Medieval Arab Cookery
By Maxime Rodinson, A.j. Arberry & Charles Perry
A book review by Franz Scheurer
This book contains a collection of essays and translations from different hands at different times. Obviously there are variations in translations and understandings of medieval texts and the collection in this book did not try to ‘streamline’ them all, but leave them in their original form as much as possible.
There is something really captivating about reading historic recipes. It’s a beautiful snapshot in time and it certainly gets our imagination working overtime. As Claudia Roden says in her Foreword: ‘They are an intimate link with the past, revealing the sensuous quality, the tastes and smells den feel of worlds gone by’.
This book by Maxime Rodinson, A.J. Arberry and Charles Perry contain Arab recipes going back as far as the 10th Century and this might be one of the most important books to food historians as it shows the development of Arab dishes in both a sociological and historical context.
The book is divided into:
A Baghdad Cookery Book
Studies in Arabic Manuscripts Relating to Cookery
Romania and other Arabic Words in Italian
Ma’mūniyya East and West
Venice, the Spice Temple and Easter Influences on European Cooking
What to Order in Ninth Century Baghdad
Elements of Arab Feasting
Couscous and its Cousins
Būrān: Eleven Hundred Years int eh History of a Dish
Notes on Persian Pasta
Shorba: A Linguistico-Chemico-Culinary Enquiry
Isfïdhabāj, Blancmange and no Almonds
The EIne Maqāma
The Description of Familiar Foods
Kitāb al-Tibākha: A Fifteenth-Century Cookbook
Medieval Arabic Fish: Fresh, Dried and Dyed
A Thousand and One ‘Fritters’: The Food of The Arabian Nights
The Şalş of the Infidels
Followed by a terrific index of foreign words and a general index.

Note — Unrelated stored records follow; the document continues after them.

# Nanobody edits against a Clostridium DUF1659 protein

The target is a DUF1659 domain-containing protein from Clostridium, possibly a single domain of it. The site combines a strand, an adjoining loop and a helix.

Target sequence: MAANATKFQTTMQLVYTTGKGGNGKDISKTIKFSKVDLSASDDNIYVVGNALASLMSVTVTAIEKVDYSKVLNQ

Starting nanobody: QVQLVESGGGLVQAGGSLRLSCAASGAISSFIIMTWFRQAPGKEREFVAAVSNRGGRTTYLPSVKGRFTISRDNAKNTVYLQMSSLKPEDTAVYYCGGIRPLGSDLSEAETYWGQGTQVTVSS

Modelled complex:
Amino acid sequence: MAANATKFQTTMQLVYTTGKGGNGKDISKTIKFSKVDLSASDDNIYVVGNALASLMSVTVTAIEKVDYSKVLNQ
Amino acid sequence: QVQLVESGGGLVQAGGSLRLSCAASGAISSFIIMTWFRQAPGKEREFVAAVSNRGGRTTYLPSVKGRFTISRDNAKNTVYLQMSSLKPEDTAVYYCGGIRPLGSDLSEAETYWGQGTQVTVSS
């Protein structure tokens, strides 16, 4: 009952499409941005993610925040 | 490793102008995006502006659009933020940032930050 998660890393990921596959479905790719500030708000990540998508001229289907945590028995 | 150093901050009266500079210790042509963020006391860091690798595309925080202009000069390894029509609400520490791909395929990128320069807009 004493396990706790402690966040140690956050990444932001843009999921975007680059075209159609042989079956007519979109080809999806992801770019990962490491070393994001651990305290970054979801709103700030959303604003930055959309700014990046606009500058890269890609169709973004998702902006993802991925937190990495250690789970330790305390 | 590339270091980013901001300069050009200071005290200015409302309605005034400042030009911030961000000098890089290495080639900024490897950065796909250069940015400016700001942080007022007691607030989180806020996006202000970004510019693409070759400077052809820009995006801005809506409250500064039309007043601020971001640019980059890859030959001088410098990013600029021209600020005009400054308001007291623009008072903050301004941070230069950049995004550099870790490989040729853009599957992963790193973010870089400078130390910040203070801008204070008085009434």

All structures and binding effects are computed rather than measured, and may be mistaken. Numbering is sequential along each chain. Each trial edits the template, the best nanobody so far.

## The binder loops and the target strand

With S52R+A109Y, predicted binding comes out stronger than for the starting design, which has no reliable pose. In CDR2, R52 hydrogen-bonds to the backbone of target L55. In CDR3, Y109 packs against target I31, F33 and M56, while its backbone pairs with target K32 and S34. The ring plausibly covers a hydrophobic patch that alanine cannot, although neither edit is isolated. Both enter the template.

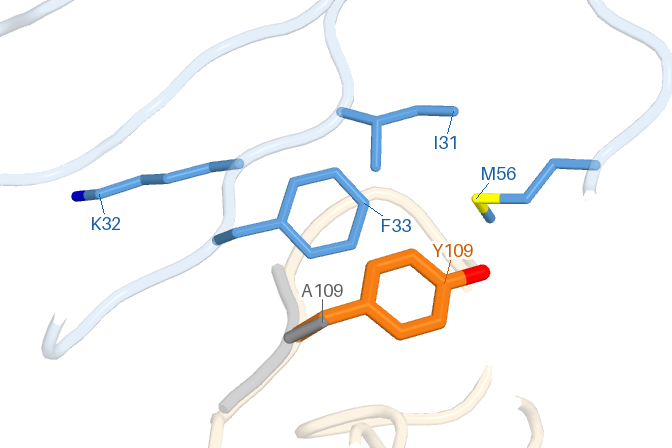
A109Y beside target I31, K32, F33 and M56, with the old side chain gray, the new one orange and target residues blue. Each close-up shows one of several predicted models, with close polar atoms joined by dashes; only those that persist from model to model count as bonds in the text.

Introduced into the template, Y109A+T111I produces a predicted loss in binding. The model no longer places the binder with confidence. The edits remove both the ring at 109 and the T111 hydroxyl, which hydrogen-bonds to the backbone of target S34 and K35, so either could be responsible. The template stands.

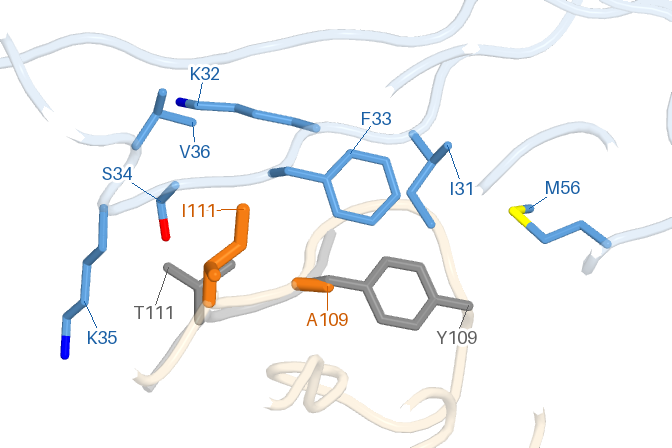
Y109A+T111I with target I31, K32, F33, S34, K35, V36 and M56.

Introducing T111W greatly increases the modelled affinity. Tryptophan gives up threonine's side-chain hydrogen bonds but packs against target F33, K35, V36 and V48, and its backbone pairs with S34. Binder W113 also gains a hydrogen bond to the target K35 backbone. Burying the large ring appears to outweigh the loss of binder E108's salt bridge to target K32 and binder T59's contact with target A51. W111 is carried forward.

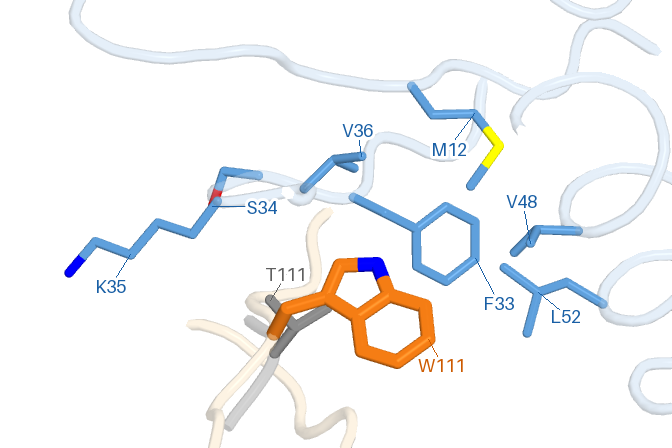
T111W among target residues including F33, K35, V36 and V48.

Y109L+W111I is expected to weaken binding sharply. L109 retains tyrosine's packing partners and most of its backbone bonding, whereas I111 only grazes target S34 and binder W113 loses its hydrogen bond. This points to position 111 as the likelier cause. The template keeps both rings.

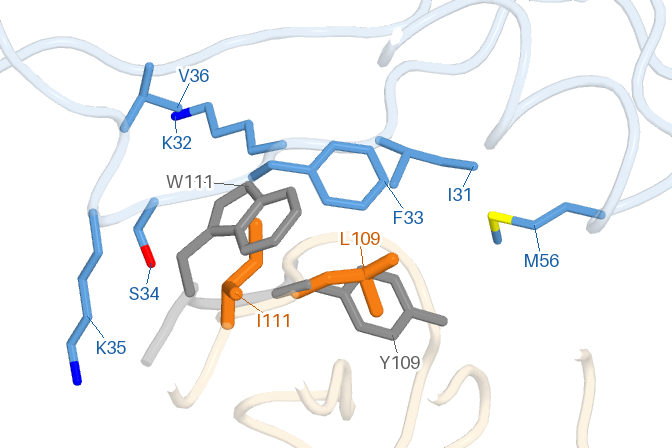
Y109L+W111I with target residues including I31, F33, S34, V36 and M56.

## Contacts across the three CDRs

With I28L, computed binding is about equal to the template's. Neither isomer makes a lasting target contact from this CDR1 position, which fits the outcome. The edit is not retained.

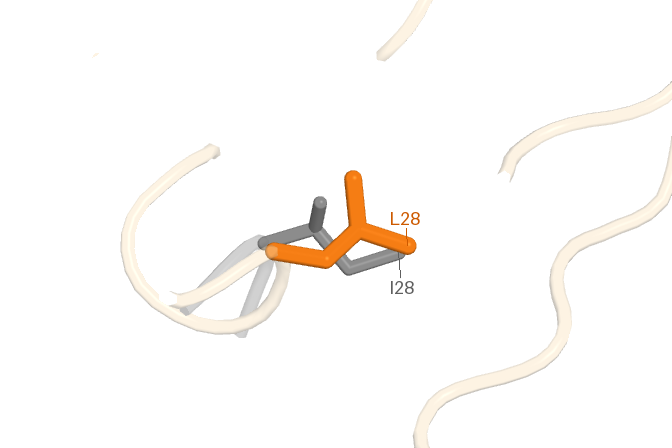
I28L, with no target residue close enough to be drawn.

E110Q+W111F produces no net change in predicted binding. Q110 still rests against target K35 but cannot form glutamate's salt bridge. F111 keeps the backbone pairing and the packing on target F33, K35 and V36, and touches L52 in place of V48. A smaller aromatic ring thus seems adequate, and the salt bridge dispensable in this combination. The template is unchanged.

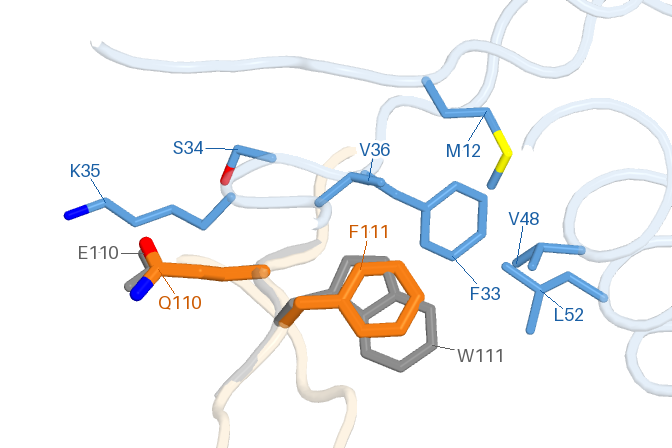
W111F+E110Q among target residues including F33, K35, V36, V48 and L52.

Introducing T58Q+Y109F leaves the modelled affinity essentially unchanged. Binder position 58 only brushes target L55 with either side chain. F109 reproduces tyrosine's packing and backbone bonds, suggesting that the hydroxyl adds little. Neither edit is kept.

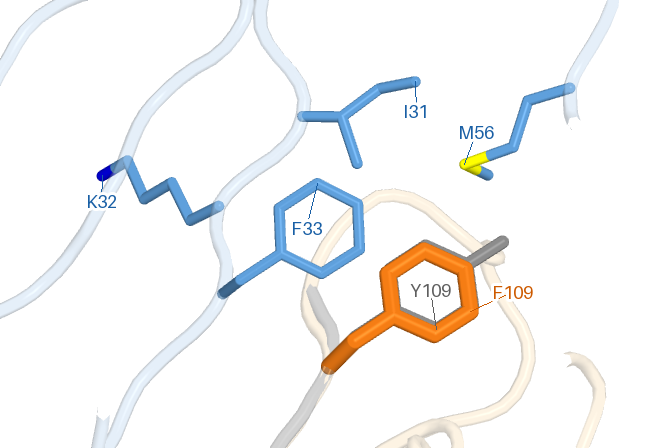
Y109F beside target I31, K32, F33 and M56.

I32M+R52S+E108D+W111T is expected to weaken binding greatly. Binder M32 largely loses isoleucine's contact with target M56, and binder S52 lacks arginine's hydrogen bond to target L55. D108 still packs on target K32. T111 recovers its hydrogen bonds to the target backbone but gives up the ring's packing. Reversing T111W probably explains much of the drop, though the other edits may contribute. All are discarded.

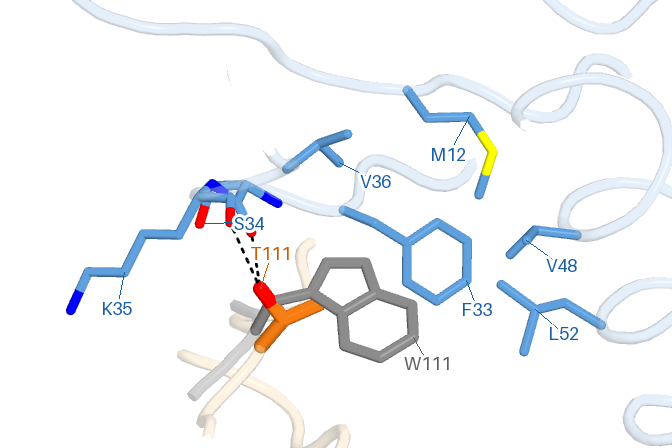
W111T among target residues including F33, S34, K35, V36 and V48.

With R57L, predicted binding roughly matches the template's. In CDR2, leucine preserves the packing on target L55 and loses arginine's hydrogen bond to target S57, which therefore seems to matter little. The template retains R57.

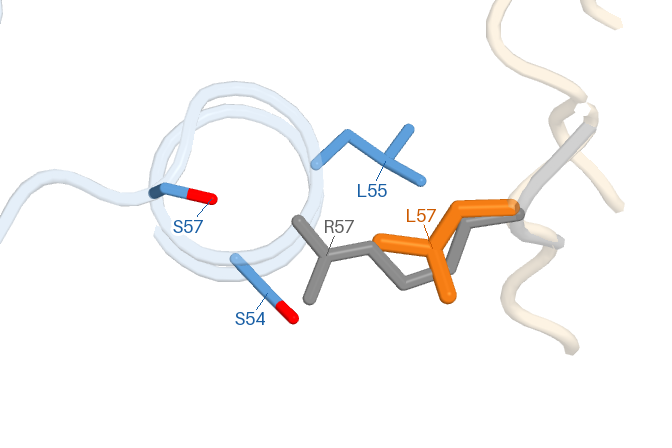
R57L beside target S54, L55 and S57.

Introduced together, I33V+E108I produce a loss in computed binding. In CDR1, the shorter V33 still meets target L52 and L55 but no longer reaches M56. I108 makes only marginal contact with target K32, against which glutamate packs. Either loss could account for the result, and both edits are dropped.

This book is not light reading and I suggest you read it in small doses so you can digest the information. Only once you have read it all, though, will you get an overview of what this work is all about and it is then that this book will become a revered reference with a place of pride on your bookshelf. It is amazing just how well the Arabs ate centuries ago and astounding to read the techniques used; nothing is ever really new.
I spent a long time in the Middle East eating my way around many countries, tribes and customs and I feel totally at home reading the old texts, but I also appreciate what they are telling me of a life lost forever. If you’re a linguist you will love this book; if you’re a chef you owe it to yourself to read this and if you’re at all interested in food and academia you should try and read this.
My favourite recipe in the book? Summāqīya on page 172 – a recipe from the 13th Century.